Magenau, John M; Goldstein, Steven C; Peltier, Dan; Soiffer, Robert J; Braun, Thomas; Pawarode, Attaphol; Riwes, Mary M; Kennel, Maggi; Antin, Joseph H; Cutler, Corey S; Ho, Vincent T; Alyea, Edwin P; Parkin, Brian L; Yanik, Gregory A; Choi, Sung Won; Lewis, Eli C; Dinarello, Charles A; Koreth, John; Reddy, Pavan.
Blood; 131(12): 1372-1379, 2018 03 22.
Artigo em Inglês | MEDLINE | ID: mdl-29437593
Corticosteroid resistance after acute graft-versus-host disease (SR-aGVHD) results in high morbidity and mortality after allogeneic hematopoietic cell transplantation.

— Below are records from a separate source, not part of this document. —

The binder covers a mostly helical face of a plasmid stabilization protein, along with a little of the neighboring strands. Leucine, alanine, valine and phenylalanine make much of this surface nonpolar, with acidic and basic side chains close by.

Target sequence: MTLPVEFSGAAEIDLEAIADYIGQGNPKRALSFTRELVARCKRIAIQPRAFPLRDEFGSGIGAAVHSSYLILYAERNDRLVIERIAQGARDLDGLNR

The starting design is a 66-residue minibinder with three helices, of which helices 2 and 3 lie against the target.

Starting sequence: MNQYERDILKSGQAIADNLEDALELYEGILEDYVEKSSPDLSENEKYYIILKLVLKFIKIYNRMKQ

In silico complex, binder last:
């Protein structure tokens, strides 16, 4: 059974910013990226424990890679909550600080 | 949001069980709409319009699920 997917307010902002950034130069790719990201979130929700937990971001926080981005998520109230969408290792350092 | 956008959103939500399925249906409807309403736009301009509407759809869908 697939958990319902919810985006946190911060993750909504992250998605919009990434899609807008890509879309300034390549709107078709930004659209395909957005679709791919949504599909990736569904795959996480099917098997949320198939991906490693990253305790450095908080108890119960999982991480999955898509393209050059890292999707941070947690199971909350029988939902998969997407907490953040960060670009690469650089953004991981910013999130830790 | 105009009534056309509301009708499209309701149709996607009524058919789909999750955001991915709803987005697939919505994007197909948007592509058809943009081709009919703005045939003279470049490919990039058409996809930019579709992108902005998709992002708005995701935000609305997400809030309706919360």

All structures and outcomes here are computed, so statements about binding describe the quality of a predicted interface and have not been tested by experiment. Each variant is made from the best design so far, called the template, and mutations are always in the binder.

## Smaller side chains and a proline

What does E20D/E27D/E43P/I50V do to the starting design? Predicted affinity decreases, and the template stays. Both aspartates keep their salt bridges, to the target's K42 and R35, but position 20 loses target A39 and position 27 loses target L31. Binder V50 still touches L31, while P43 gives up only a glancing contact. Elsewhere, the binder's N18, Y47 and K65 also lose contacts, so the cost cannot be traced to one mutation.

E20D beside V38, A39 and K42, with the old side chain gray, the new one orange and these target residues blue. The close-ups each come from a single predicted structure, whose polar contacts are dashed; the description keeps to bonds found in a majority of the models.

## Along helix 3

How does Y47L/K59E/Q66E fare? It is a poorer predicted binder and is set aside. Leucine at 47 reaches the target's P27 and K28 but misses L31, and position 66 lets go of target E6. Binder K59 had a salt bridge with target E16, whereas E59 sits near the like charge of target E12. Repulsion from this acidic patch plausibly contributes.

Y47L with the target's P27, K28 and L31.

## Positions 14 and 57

Current immunosuppressive therapies for SR-aGVHD provide marginal effectiveness because of poor response or excessive toxicity, primarily from infection. α1-Antitrypsin (AAT), a naturally abundant serine protease inhibitor, is capable of suppressing experimental GVHD by downmodulating inflammation and increasing ratios of regulatory (Treg) to effector T cells (Teffs). In this prospective multicenter clinical study, we sought to determine the safety and response rate of AAT administration in SR-aGVHD. Forty patients with a median age of 59 years received intravenous AAT twice weekly for 4 weeks as first-line treatment of SR-aGVHD. The primary end point was overall response rate (ORR), the proportion of patients with SR-aGVHD in complete (CR) or partial response by day 28 without addition of further immunosuppression. Treatment was well tolerated without drug-related adverse events. A significant increase in serum levels of AAT was observed after treatment. The ORR and CR rates by day 28 were 65% and 35%, respectively, and included responses in all aGVHD target organs. At day 60, responses were sustained in 73% of patients without intervening immunosuppression. Infectious mortality was 10% at 6 months and 2.5% within 30 days of last AAT infusion. Consistent with preclinical data, correlative samples showed an increase in ratio of activated Tregs to Teffs after AAT treatment. These data suggest that AAT is safe and may be potentially efficacious in treating SR-aGVHD. This trial was registered at www.clinicaltrials.gov as #NCT01700036.